Scientists from India's SRM Institute of Science and Technology have developed a technique based on an artificial neural network to assess the potential of solar-powered hydrogen production.
They presented their findings in “Performance assessment of a solar-powered hydrogen production system and its ANFIS model,” which was recently published in Heliyon. The technique is based on the adaptive neuro-fuzzy inference system (ANFIS), which is known for integrating both neural networks and fuzzy logic principles.
Artificial neural networks are a machine-learning technology that help computers to learn from observational data. They are algorithms that can recognize underlying relationships in sets of data through a process that mimics the way the human brain operates.
Fuzzy logic is known to provide clear solutions to complex problems, as it also reflects human thinking and decision-making.
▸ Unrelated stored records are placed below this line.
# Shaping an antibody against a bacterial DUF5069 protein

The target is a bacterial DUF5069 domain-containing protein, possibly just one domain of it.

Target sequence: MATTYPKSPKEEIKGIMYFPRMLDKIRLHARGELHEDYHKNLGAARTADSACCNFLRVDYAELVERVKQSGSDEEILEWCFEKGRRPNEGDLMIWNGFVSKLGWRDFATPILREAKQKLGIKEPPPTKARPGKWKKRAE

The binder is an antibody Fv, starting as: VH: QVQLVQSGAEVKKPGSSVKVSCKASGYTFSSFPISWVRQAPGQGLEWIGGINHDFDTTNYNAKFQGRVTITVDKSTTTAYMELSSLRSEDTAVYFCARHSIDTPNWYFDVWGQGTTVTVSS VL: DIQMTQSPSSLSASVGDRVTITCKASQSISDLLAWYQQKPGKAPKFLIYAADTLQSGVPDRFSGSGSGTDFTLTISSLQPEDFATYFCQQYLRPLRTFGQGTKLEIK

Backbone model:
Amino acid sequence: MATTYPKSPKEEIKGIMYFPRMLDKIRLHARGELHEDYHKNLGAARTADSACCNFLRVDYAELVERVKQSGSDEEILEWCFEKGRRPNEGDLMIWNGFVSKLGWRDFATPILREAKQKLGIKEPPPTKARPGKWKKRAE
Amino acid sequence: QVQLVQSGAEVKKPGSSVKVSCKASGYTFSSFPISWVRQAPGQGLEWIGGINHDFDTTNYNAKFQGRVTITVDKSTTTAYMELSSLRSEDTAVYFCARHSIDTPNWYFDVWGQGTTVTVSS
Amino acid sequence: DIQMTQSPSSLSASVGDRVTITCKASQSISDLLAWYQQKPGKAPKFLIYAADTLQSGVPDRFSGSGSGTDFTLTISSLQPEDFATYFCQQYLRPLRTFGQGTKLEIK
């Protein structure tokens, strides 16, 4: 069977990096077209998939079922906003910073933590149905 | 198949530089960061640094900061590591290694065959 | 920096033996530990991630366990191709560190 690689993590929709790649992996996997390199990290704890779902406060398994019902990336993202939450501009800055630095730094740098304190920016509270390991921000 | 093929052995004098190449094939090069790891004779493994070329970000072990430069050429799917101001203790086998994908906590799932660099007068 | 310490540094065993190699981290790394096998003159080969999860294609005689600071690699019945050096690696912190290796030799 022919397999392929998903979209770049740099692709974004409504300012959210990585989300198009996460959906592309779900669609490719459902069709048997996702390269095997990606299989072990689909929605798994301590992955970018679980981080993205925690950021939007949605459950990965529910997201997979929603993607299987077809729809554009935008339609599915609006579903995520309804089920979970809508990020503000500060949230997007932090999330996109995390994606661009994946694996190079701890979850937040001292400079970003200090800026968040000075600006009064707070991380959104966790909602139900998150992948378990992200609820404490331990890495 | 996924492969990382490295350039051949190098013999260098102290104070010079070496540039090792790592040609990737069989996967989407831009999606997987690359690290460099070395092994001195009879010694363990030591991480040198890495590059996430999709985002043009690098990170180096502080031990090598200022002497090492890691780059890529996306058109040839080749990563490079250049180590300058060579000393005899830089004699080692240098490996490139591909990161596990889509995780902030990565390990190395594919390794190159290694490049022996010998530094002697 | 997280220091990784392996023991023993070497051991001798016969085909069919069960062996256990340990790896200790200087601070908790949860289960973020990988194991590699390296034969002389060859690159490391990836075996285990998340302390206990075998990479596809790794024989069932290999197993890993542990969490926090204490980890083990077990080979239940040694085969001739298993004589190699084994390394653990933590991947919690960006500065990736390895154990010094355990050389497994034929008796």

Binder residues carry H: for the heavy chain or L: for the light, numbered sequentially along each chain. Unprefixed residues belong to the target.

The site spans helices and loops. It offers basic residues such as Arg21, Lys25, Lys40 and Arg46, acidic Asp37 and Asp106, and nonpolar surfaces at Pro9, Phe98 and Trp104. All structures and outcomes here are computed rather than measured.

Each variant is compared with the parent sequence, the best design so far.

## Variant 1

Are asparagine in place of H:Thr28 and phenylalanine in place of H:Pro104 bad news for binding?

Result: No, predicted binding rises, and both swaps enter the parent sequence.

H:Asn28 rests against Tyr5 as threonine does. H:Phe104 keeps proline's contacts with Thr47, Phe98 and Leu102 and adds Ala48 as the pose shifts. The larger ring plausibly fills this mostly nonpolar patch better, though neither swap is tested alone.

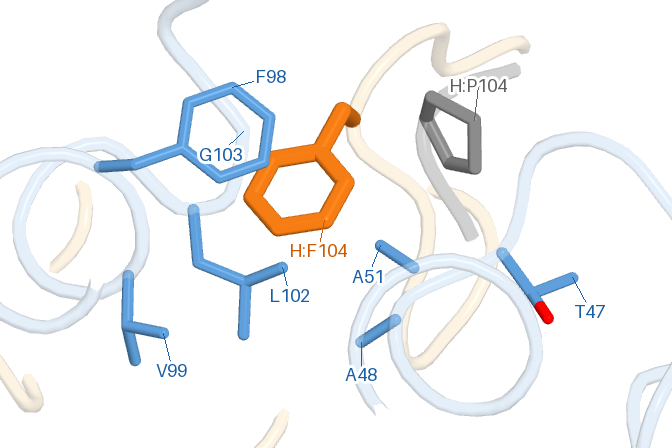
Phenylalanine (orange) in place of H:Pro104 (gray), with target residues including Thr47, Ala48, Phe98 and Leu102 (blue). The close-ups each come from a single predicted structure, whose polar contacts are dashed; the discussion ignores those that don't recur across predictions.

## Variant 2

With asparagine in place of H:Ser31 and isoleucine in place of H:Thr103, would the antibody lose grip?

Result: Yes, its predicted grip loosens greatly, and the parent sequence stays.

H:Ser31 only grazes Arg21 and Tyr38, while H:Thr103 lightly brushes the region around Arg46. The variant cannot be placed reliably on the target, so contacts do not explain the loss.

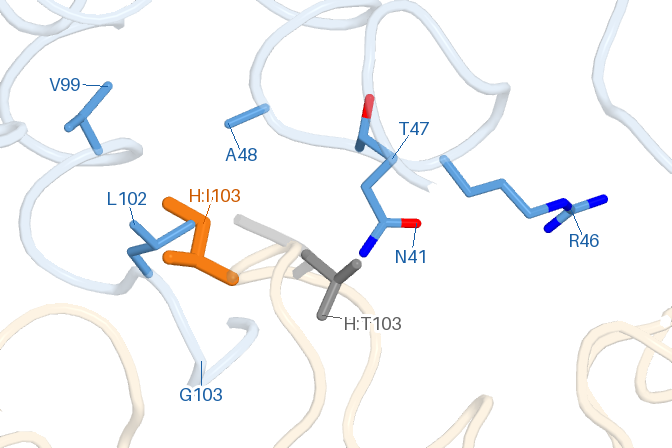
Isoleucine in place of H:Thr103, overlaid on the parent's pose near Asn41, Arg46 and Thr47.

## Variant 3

While conventional logic works on precise inputs and produces definite outputs such as “true” or “false” and “yes” or “no,” fuzzy logic tends to include the range of possibilities between “yes” or “no” – like “certainly yes” or “possibly not,” for example.
The scientists tested the proposed technique on a hydrogen production system incorporated with a photovoltaic-thermal (PVT) solar collector.
The Indian group took measurements of the hydrogen yield rate and the electrical efficiency of the PVT system by orienting the PV modules toward south at three different angles of 30°, 40°, and 50°. “At each angle, different output parameters such as PV module surface temperature, inlet and outlet fluid temperature, open-circuit voltage and short circuit current are continuously measured by the circulating water, ethylene glycol and water-ethylene glycol mixture in the thermal collector,” they explained.
Their measurements showed that the thermal output of the PVT device increases by raising the tilt angle, while the optimum tilt angle is reached as 40°. “The higher amount of thermal efficiency of 33.8% have been obtained with spiral flow PVT system cooled with water placed at an angle of 40° inclination,” they said.
This system configuration ensured the highest hydrogen yield rate, as more electrical output was provided by the PV unit, they said. “This accelerates the electrolysis process in electrolyzer,” the researchers concluded. “The ANFIS results revealed that the predicted values are in good agreement with the experimental values and it could be a suitable alternate method to predict the values of PVT systems in future.”